Analytical and Numerical comparison

After computing the eigenenergies, we computed the respective eigenfunctions and compared with the analytical results. This was made for different $n$s and $|\psi_n(x)|^2$s. See that the errors are around just $10 \%$ (for $n = 30$), in the residue plots.

Figure 4 - Comparison between analytical (solution using the Hermite polynomials) and numerical (obtained using Numerov’s method) for $n = [0, 1, 2, 30]$.

The Correspondence Principle

The main difference between the classical and quantum analysis is in the way that they describe the particle dynamics. In the first case, we consider the position and velocity of some particle according to time. In the second, we describe the probability of finding some particle in some position and time. Apparently, those analysis have nothing in common, but, we can compare both thinking about the probability density. Classically, the probability density could be seen as the inverse of the velocity of the particle, which is higher in the extremes of the oscillation (as you will see for the harmonic oscillator). At the same time, it is exactly what we measure in Quantum Mechanics.

At this point the Correspondence Principle enters, saying that any physical phenomenon described in Quantum Mechanics reproduce a Classical partner in the limit of higher quantum numbers. This is equivalent to say that, for higher energies, the quantum probability is compared to classical probability [5, 6].

The case of the 1D Harmonic Oscillator

Figure 5 - Some simple comparison of the probability density functions for the 1D Harmonic Oscillator Classical and Quantum for the energy levels $n = [0, 1, 2, 3, 10]$.

In the case of the 1D Harmonic Oscillator we can compare the classical and quantum solution for any quantum number $n$, simply using any wave function for the respective $n$. But, how we can see the classical probability density?

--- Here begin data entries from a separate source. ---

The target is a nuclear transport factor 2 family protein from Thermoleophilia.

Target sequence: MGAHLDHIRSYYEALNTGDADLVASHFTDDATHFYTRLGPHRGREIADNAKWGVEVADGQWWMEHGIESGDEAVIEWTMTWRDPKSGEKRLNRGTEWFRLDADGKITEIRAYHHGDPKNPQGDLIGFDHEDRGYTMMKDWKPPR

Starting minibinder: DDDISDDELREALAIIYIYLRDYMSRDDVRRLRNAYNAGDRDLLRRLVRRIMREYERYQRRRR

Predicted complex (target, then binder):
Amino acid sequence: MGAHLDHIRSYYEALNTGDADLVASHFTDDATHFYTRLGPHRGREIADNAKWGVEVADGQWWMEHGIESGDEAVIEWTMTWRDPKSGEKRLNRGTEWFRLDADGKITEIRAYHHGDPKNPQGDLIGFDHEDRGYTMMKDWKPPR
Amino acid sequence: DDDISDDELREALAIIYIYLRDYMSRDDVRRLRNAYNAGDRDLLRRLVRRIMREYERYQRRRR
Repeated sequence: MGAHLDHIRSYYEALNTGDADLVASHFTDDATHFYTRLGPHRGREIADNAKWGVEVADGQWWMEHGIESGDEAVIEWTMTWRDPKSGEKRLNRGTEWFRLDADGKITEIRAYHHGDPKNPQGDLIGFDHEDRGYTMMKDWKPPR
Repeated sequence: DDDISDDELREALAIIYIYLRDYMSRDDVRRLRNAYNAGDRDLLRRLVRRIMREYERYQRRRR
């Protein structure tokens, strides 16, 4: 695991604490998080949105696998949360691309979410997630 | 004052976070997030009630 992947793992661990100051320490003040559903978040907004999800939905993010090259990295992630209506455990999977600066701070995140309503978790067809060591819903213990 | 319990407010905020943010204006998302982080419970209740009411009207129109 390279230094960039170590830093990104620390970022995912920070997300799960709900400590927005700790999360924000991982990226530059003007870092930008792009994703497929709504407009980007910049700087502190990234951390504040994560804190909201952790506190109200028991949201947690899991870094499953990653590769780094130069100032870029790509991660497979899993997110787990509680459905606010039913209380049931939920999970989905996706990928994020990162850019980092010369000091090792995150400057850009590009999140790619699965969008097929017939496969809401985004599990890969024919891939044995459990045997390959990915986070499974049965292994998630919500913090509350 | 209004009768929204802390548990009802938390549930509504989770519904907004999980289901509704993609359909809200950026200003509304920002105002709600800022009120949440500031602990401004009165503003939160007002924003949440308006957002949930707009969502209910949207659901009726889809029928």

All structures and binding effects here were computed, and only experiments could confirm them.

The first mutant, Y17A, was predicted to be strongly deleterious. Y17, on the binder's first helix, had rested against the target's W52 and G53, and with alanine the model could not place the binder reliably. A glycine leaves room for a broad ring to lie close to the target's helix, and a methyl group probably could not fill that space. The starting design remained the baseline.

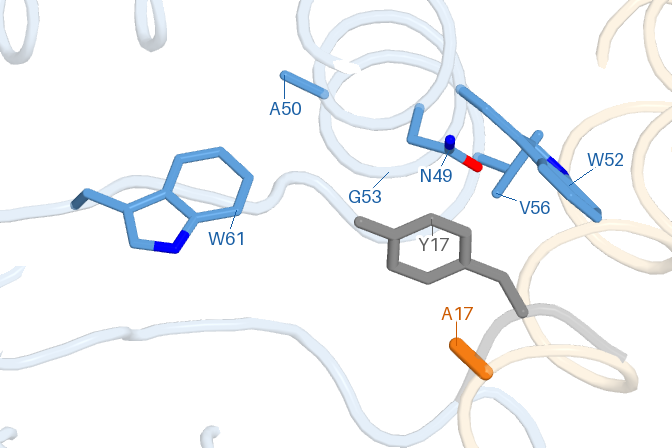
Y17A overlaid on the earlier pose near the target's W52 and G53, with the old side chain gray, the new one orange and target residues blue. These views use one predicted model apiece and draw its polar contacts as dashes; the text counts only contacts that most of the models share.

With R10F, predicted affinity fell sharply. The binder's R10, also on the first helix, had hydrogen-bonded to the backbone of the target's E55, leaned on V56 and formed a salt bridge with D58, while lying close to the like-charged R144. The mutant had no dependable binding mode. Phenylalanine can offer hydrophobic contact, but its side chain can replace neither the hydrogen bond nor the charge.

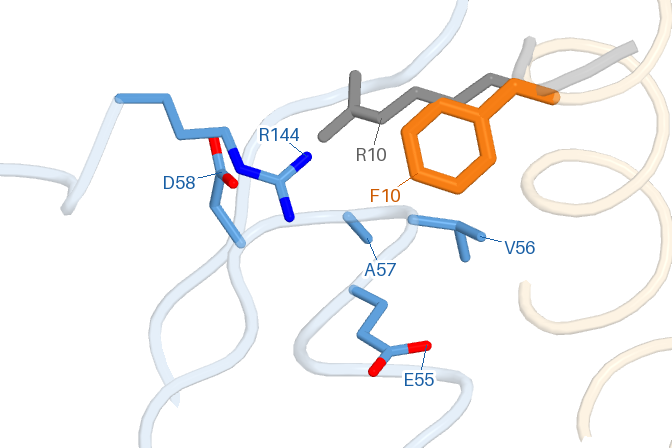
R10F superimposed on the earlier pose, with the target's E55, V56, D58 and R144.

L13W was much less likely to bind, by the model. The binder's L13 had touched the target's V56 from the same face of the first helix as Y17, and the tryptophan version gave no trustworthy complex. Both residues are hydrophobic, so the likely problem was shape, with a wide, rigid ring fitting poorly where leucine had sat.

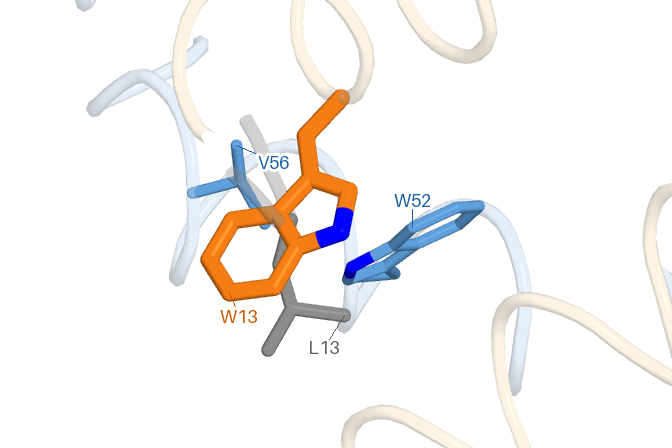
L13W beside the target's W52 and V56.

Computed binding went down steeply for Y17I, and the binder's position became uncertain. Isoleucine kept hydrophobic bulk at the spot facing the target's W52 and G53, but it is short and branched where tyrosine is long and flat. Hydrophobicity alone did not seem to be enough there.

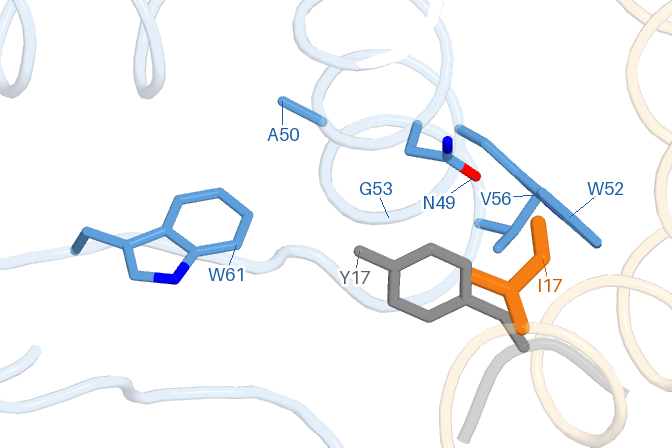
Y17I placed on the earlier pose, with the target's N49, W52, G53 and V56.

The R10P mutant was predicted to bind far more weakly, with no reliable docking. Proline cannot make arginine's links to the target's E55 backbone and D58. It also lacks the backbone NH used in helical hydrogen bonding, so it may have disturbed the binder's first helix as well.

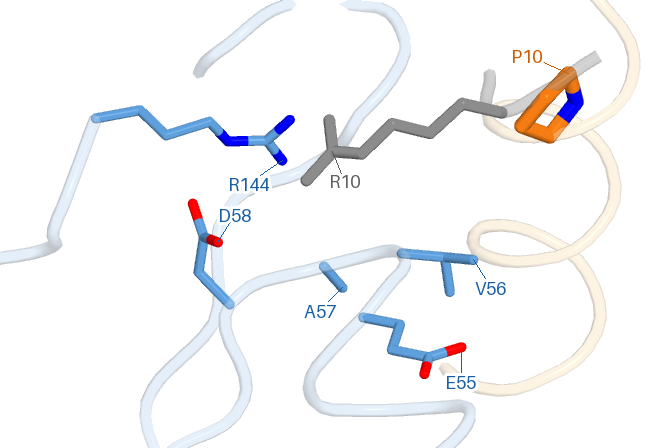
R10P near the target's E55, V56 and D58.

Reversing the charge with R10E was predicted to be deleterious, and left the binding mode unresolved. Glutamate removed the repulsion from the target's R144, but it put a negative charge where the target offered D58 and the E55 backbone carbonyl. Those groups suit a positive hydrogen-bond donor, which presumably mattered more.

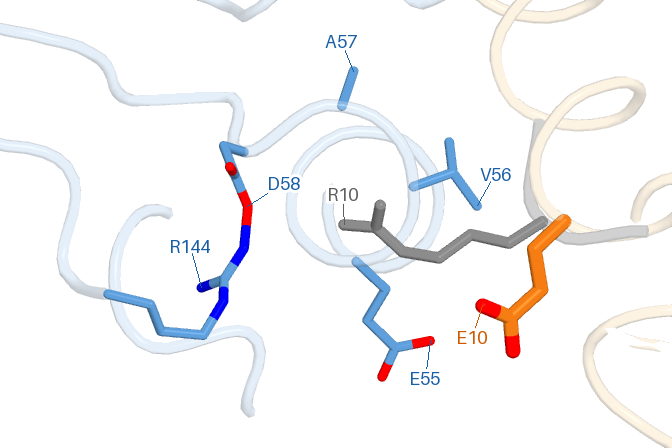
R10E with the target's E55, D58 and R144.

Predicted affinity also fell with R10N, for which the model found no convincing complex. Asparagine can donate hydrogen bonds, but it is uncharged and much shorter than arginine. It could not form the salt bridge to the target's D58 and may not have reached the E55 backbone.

If we take the classical and quantum energy as the same \begin{equation} \frac{k{x_0}^2}{2} = \frac{\omega^2 m {x_0}^2}{2} = \left( \frac{1}{2} + n \right) \hbar \omega, \end{equation} we obtain \begin{equation} \left| x_0^{(n)} \right| \leq \frac{\hbar \sqrt{2n + 1} }{m \omega} = \frac{\sqrt{2n + 1}}{\alpha}, \label{mod} \end{equation} where $\alpha = m\omega/\hbar$. It is interesting to see that, the amplitude $x_0^{(n)}$ vary according to the level of energy $n$ of the particle, that means that, when we increase the energy level, we increase the total energy of the system. Therefore, we can define the classical probability density $\rho_n (x)$ of finding the particle inside the interval $[x, x + dx]$ as \begin{equation} \rho_n(x) dx = \frac{dx}{|v(t)|} = \frac{dx}{x_0^{(n)} \omega |sen(\omega t)|} , \end{equation} which is the inverse of its velocity $v (x)$.

My comparison is given bellow. It shows an amazing correspondence, as we expected.

Figure 6 - My comparison to prove the Correspondence Principle. Here you can see the classical probability to find the particle and the quantum probability density function for $n = [0, 1, 2, 3, 30]$.

Code

The codes for this work (including the numerical and analytical solutions) are presented in my repo: https://github.com/natalidesanti/harmonic_oscillator.

References

[1] Classical Mechanics, Taylor, J. R. 2005.

[2] R. Resnick, Introdução a Relatividade Especial, Poligono (São Paulo), 1971.

[3] S. Gasiorowicz, Quantum Physics, John Wiley (New York), 1996.

[4] C. Tannoudji, Quantum mechanics, John Wiley (New York), 1977.

[5] The Correspondence Principle and the Quantum Oscillator. Available in the page.

[6] P. Giannozzi, Numerical Methods in Quantum Mechanics, Available in the page, 2014.